A direct cut 4a, a reflection cut 4b, and a transparent part 4c may be provided in each section, centering on the respective optical axis Z, in the same manner as described in the previous embodiment. In the case of this embodiment, there is no need to provide the socket hole for the light source 3a in the reflective surface 2b as seen in the previous embodiment.
Although not shown, the direct light beam 4a may be omitted and the reflection beam 4b may be provided from the front surface of the light source 3a. The operation of this embodiment is completely the same as that of the previous embodiment, so detailed explanation will be omitted here.

【Effect of the invention】

As explained above, according to the present invention, by forming a reflective surface of a flat cane on the housing and projecting a light source onto this reflective surface, the position of the upper light source is apparently moved backward, and it is also moved toward the Fresnel lens side. A reflective cut is applied to the corresponding position to prevent the brightness from extremely decreasing at the periphery, and in addition, a reflective surface such as a paraboloid of revolution is added to the position where the reflective surface becomes ineffective. Furthermore, it has the excellent effect of increasing light utilization efficiency, preventing the occurrence of moderate unevenness, making it possible to reduce the thickness of vehicle signal lamps, and meeting market demands.

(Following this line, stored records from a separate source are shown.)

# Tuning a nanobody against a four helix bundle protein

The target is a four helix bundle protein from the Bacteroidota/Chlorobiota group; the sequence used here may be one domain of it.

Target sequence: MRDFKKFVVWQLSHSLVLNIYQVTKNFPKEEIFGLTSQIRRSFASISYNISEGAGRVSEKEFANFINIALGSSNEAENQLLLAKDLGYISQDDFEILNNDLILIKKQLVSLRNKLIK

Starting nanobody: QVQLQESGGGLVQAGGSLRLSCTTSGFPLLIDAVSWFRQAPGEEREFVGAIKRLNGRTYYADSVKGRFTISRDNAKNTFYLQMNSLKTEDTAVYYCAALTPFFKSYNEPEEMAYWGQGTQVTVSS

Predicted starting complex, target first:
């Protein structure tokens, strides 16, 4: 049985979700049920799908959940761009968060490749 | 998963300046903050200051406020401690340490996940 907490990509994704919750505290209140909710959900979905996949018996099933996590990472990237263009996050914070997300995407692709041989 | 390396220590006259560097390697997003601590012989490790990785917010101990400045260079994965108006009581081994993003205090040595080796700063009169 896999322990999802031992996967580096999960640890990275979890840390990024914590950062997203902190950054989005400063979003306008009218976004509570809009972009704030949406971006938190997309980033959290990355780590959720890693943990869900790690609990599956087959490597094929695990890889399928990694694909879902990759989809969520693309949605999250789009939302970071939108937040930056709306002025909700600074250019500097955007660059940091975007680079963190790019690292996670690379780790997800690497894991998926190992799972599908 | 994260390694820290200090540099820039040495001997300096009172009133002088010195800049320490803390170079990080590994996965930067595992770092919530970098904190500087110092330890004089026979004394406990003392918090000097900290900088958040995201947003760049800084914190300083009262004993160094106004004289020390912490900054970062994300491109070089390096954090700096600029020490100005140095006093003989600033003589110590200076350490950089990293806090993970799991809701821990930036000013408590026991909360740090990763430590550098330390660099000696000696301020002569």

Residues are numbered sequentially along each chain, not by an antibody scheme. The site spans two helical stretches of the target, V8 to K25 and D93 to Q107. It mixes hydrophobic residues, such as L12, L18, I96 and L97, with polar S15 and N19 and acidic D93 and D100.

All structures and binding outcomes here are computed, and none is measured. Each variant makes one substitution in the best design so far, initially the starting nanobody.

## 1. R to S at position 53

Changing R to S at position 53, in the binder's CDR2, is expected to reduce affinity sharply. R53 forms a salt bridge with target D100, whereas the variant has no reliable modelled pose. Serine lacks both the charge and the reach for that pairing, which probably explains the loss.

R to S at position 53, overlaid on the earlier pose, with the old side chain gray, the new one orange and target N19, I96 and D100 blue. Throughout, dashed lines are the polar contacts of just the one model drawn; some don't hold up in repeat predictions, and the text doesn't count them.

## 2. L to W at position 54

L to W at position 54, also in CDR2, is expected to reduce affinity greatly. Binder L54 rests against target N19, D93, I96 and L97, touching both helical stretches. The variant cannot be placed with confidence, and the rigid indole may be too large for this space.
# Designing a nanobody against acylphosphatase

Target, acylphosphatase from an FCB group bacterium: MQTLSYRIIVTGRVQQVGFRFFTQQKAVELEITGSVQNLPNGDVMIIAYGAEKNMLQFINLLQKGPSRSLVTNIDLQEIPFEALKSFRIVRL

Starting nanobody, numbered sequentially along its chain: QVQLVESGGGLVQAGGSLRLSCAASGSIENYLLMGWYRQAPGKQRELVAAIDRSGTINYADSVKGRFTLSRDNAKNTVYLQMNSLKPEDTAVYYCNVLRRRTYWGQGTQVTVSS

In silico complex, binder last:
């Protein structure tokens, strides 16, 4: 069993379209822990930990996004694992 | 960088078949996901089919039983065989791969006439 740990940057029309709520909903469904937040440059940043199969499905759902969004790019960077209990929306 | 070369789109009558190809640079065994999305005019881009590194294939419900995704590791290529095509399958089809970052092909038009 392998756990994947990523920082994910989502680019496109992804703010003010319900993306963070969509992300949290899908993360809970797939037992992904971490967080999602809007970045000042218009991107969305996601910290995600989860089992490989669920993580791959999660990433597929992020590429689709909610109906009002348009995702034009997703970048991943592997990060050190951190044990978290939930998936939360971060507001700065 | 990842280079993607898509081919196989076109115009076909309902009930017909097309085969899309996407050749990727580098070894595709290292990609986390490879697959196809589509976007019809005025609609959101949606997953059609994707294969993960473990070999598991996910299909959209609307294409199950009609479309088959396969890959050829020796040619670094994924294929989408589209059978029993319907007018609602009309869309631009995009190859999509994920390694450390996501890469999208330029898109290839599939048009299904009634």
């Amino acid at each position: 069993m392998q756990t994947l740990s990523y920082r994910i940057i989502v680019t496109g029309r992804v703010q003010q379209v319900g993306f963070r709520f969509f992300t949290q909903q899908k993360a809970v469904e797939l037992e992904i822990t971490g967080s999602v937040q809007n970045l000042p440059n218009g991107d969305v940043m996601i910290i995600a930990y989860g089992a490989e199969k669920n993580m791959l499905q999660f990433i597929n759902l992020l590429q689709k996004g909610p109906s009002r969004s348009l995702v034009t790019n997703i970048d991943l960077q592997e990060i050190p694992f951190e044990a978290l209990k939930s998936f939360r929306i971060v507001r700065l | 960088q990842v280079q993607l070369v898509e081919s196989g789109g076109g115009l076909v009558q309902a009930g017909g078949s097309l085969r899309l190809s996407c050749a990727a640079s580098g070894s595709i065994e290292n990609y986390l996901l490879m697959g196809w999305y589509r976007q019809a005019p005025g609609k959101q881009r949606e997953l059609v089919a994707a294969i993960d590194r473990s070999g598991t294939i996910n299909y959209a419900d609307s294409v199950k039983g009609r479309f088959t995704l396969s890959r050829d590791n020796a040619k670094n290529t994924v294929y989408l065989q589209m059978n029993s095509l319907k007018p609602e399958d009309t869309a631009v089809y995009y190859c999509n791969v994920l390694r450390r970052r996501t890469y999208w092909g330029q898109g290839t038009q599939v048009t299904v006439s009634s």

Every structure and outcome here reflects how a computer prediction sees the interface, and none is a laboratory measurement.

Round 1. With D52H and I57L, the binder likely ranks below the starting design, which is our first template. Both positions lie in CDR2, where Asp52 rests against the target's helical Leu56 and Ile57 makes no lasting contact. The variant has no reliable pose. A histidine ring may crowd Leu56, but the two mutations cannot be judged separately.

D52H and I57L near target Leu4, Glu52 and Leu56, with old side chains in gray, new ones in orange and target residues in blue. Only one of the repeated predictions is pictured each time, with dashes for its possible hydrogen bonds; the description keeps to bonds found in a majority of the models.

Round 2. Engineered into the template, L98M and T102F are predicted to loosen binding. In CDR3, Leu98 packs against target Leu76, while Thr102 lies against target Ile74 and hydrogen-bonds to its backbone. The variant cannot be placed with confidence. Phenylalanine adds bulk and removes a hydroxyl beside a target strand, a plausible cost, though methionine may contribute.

[Brief explanation of the drawing]

FIG. 1 is a sectional view showing an embodiment of a vehicle signal lamp according to the present invention, FIG. 2 is a front view showing main parts of the same embodiment, and FIG.
This figure is a sectional view of another embodiment of the present invention, and FIG. 4 is a sectional view of a conventional example. 1... Vehicle signal light 2... Housing 2a... Bottom surface 2b... Reflective surface 2c... Rotating parabolic reflecting surface 2d... Multifocal rotating parabolic reflecting surface 3... Bulb 3a... Light source 3G...Mapping 4...Fresnel lens 4a...Direct cut 4b...Reflection cut 4C...Transparent section 5...Outer lens 2...Optical axis Patent applicant Stanley Electric Co., Ltd. Company agent Teru Homoto No. 1 Figure 3

Claims (2)

[Claims] (1) Consisting of a light source, a housing, and a Fresnel lens, a plane mirror is formed on the bottom surface of the housing to create a mapping that is parallel to the Fresnel lens and causes the light from the light source to enter the entire surface of the Fresnel lens. In addition, at a position other than where the plane mirror is formed, a paraboloid of revolution reflection surface or a multifocal paraboloid of rotation reflection surface is formed to make the light from the light source enter the Fresnel lens as parallel light, and the Fresnel lens includes For a vehicle, characterized in that a reflection cut is made with the mapping as a focal point, and the Fresnel cuts are arranged alternately with transparent parts on the front surface of the paraboloid of revolution reflection surface or the multifocal paraboloid of revolution reflection surface. Signal light equipment. (2) The vehicular signal lamp according to claim (1), wherein a direct cut with the light source as a focal point is provided on the front surface of the light source of the Fresnel lens.